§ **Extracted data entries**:
━━━━━━━━━━━━━━━━

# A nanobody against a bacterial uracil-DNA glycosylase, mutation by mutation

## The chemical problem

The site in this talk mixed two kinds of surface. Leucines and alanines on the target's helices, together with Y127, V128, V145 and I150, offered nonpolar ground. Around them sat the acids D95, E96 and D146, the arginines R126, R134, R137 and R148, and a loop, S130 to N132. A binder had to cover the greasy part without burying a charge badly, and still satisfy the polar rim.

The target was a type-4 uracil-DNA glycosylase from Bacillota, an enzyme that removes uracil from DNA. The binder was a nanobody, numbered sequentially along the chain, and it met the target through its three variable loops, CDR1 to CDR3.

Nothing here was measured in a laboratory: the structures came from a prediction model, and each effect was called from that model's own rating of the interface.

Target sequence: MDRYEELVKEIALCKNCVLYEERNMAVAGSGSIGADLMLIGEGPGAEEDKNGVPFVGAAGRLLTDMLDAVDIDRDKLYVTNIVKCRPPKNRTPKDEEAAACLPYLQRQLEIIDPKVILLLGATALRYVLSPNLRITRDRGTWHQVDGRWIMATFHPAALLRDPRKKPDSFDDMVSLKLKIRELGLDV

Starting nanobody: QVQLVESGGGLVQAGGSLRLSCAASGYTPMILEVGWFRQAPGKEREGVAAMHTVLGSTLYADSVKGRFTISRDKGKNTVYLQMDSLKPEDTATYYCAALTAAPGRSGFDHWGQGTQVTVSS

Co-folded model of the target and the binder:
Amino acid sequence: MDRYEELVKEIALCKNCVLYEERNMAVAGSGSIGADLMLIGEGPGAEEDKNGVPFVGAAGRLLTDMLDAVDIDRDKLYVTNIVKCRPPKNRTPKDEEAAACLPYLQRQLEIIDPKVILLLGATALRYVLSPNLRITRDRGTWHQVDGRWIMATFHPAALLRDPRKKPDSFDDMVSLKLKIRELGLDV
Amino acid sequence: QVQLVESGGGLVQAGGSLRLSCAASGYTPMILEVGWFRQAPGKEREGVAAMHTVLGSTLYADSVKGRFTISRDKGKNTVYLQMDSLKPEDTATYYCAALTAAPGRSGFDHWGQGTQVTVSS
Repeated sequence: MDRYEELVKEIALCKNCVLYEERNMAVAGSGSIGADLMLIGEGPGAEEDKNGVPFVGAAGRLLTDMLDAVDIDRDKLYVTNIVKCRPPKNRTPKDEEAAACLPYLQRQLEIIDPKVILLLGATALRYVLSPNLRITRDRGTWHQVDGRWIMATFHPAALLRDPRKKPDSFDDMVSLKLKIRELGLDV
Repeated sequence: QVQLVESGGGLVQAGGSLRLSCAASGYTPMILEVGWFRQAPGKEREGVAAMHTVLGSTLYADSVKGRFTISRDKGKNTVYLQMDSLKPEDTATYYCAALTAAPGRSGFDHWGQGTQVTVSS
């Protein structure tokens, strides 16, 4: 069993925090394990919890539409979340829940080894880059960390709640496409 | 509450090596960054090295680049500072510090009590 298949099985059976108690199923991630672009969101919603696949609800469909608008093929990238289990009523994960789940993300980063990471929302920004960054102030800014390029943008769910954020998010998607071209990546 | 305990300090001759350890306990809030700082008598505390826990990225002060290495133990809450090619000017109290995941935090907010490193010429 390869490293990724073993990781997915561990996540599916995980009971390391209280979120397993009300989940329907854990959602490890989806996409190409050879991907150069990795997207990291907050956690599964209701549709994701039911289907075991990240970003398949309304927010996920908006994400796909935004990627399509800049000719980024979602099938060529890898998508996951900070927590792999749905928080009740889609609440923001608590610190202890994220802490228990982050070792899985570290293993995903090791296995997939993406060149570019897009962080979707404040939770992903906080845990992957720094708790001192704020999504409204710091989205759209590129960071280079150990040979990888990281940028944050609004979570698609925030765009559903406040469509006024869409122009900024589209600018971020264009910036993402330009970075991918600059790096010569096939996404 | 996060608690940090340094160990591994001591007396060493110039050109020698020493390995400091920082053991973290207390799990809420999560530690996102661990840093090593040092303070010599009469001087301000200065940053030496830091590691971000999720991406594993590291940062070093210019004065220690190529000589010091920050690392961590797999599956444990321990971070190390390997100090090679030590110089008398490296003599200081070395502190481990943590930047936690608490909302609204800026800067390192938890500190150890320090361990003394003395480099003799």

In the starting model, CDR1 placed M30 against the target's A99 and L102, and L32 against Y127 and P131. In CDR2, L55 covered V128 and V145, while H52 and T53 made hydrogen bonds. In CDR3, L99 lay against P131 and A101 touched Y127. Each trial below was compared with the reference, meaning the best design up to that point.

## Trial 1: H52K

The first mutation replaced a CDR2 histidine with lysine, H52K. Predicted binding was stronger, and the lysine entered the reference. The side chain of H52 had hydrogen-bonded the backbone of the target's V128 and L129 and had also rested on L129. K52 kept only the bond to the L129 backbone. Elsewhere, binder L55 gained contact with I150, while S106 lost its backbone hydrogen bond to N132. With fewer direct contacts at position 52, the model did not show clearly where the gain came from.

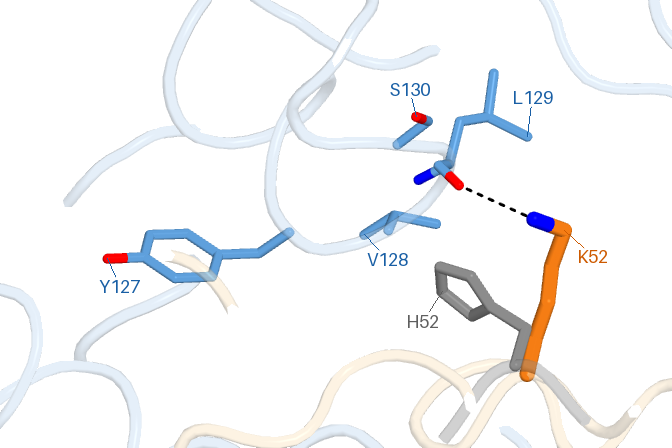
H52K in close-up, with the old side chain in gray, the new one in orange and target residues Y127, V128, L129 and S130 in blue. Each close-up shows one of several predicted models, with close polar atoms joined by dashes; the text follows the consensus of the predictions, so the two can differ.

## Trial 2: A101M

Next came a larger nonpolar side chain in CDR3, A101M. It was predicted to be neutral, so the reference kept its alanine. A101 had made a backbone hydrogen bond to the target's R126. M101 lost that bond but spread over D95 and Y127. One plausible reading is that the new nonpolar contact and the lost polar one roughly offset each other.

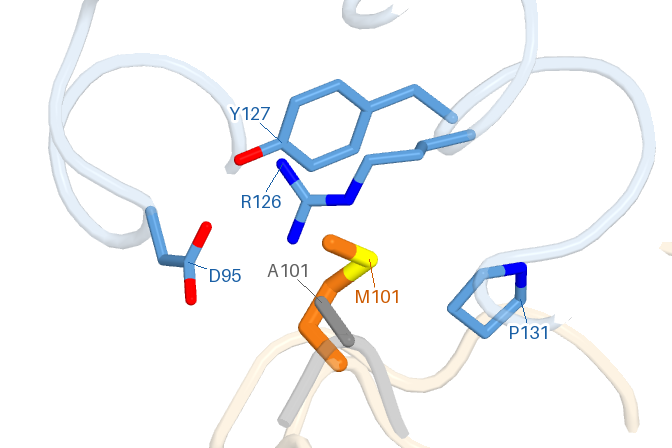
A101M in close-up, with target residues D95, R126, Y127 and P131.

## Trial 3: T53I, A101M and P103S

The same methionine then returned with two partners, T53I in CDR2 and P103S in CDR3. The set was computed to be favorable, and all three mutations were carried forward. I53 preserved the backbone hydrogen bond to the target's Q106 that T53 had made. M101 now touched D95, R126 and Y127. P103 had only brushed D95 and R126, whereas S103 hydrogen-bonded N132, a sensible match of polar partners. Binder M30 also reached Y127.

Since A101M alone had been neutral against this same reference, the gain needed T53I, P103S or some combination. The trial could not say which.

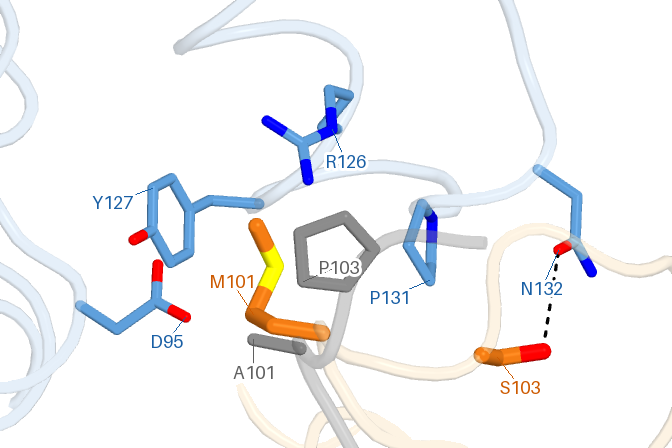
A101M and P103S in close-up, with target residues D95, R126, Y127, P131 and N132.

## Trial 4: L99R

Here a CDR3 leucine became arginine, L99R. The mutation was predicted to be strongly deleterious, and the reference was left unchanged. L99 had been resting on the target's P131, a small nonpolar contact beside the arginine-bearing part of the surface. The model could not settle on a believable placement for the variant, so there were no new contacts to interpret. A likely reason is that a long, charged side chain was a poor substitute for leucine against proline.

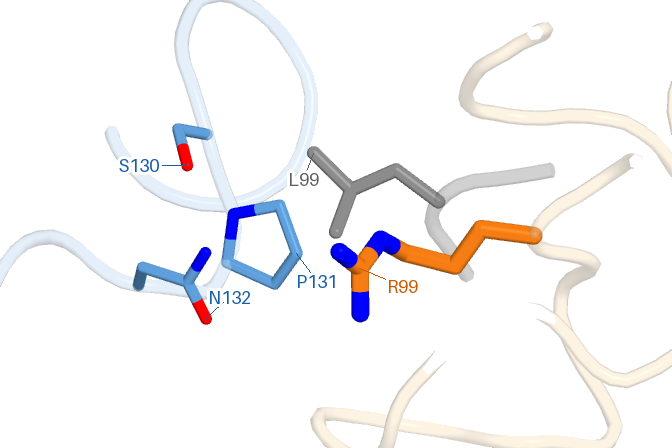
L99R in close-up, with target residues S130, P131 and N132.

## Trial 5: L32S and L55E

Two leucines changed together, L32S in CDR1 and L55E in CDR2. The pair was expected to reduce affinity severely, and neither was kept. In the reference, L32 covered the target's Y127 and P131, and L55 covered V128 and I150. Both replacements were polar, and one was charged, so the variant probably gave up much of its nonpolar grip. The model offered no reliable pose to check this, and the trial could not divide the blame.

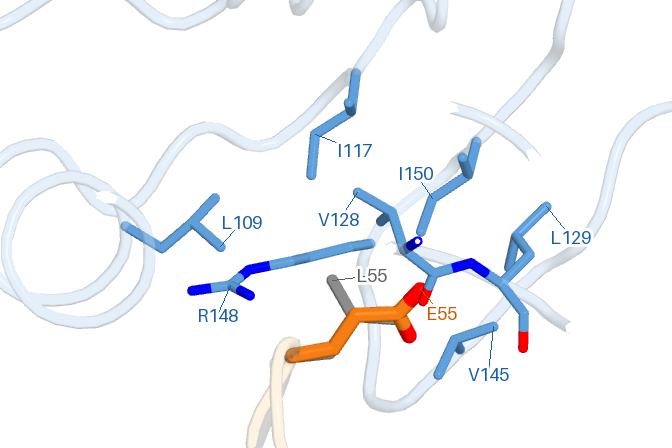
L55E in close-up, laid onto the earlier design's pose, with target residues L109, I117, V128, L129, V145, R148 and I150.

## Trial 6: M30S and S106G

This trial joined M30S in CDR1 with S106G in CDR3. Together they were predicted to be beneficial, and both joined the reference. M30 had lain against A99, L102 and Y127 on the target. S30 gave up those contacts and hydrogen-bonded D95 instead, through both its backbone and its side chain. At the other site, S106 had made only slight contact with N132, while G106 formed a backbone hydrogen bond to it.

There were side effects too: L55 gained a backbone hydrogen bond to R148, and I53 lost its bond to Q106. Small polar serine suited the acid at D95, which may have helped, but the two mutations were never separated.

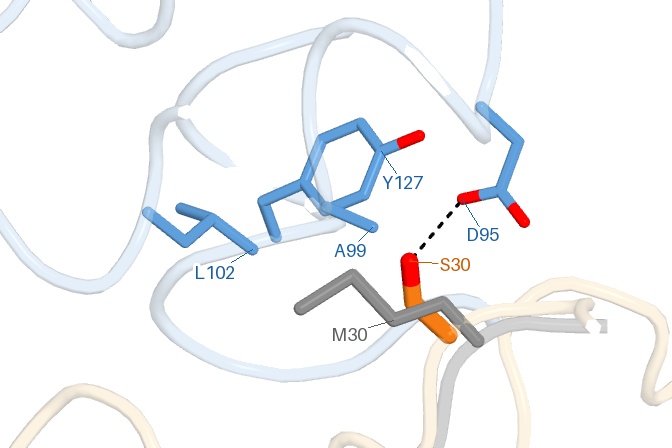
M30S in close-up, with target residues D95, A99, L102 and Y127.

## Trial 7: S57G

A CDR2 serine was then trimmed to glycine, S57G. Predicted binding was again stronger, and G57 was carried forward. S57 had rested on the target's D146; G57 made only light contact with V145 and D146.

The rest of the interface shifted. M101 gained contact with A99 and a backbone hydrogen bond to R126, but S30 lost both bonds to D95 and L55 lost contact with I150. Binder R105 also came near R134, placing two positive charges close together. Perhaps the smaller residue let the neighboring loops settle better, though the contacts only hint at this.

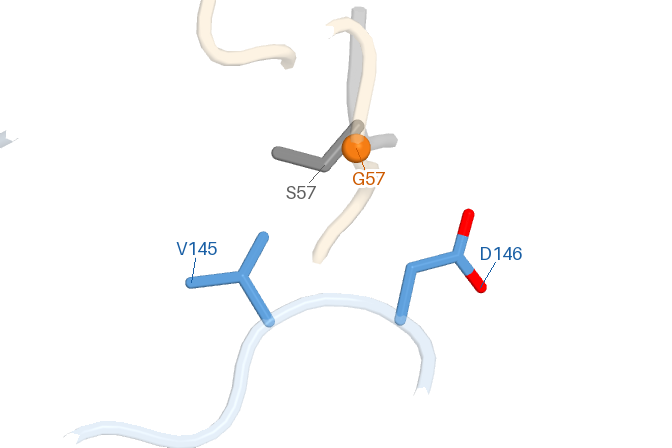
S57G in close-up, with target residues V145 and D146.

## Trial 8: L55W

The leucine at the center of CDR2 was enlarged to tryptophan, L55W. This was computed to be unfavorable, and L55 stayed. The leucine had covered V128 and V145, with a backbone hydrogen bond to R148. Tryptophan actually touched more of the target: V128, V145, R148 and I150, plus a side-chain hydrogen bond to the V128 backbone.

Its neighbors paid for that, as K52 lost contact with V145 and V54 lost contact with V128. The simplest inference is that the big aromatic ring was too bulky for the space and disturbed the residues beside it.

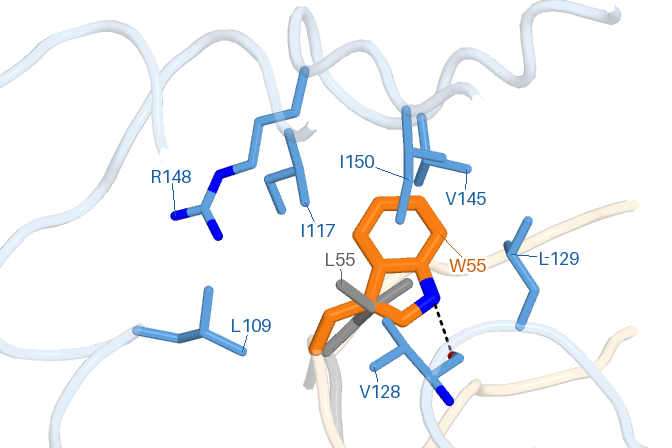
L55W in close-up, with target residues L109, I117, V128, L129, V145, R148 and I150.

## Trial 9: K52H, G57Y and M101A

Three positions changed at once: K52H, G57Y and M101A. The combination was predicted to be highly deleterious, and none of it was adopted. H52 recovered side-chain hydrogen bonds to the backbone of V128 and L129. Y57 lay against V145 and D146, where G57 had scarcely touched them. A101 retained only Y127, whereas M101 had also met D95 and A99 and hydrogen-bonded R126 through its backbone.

━━━━━━━━━━━━━━━━

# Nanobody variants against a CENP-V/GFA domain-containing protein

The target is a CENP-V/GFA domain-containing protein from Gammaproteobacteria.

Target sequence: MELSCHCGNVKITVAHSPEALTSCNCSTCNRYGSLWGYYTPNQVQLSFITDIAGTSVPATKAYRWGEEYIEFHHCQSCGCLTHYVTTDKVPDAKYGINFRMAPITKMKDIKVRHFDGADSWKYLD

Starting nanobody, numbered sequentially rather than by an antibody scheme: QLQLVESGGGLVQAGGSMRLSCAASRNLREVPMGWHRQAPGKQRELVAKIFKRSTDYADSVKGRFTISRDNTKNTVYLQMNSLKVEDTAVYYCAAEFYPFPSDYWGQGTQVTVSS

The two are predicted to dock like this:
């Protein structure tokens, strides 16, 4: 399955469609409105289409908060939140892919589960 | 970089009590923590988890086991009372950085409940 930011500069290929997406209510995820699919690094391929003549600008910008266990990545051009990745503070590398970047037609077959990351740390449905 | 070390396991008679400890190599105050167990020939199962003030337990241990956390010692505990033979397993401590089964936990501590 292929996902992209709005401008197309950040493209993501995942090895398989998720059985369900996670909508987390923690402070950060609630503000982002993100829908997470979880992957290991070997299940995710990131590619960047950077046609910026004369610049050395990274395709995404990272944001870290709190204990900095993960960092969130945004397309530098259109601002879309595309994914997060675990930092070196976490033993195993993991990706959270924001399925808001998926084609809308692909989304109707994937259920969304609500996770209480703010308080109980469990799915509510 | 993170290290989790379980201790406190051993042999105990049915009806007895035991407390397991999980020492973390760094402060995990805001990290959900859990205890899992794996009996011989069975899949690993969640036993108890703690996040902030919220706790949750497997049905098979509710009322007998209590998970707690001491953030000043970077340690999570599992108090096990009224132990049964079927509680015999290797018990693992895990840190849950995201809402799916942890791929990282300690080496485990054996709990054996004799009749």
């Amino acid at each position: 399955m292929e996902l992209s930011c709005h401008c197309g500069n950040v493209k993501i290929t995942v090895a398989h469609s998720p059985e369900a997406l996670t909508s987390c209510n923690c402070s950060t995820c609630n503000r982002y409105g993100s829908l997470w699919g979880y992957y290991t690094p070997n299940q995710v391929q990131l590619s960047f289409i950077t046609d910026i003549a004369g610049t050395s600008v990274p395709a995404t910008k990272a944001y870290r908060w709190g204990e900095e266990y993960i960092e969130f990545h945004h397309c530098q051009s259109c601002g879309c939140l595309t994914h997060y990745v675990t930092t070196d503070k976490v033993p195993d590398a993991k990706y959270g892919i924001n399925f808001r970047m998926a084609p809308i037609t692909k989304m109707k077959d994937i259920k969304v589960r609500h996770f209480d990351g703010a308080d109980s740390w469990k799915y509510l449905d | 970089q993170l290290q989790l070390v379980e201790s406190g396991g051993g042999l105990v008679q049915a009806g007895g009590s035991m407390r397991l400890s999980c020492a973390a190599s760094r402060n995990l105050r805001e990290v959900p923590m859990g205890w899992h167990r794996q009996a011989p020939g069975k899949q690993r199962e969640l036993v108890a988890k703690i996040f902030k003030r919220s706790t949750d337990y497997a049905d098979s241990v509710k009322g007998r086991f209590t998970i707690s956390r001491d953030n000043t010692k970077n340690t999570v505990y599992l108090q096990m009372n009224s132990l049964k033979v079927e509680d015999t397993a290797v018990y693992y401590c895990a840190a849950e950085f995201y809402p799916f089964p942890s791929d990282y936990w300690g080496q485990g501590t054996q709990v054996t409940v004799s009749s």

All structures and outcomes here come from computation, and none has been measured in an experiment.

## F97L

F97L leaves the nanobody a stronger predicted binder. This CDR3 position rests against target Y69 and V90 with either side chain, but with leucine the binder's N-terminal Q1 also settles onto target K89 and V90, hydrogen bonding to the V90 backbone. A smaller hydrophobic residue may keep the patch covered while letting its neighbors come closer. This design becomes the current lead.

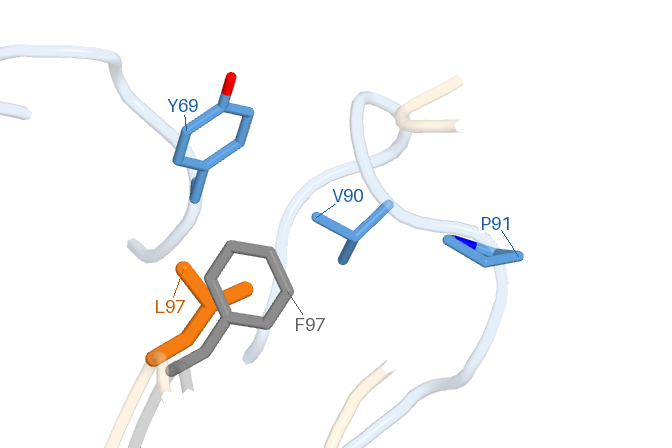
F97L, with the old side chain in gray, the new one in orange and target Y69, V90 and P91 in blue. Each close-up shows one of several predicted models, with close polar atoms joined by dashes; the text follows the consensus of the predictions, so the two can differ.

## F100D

━━━━━━━━━━━━━━━━

§ **About this task**: Above, find the line with "## Trial 4: L99R"; copy it and every line down to the line with "## Trial 6: M30S and S106G", exactly and both included, but no pictures.

§ **Result**:
## Trial 4: L99R

Here a CDR3 leucine became arginine, L99R. The mutation was predicted to be strongly deleterious, and the reference was left unchanged. L99 had been resting on the target's P131, a small nonpolar contact beside the arginine-bearing part of the surface. The model could not settle on a believable placement for the variant, so there were no new contacts to interpret. A likely reason is that a long, charged side chain was a poor substitute for leucine against proline.

L99R in close-up, with target residues S130, P131 and N132.

## Trial 5: L32S and L55E

Two leucines changed together, L32S in CDR1 and L55E in CDR2. The pair was expected to reduce affinity severely, and neither was kept. In the reference, L32 covered the target's Y127 and P131, and L55 covered V128 and I150. Both replacements were polar, and one was charged, so the variant probably gave up much of its nonpolar grip. The model offered no reliable pose to check this, and the trial could not divide the blame.

L55E in close-up, laid onto the earlier design's pose, with target residues L109, I117, V128, L129, V145, R148 and I150.

## Trial 6: M30S and S106G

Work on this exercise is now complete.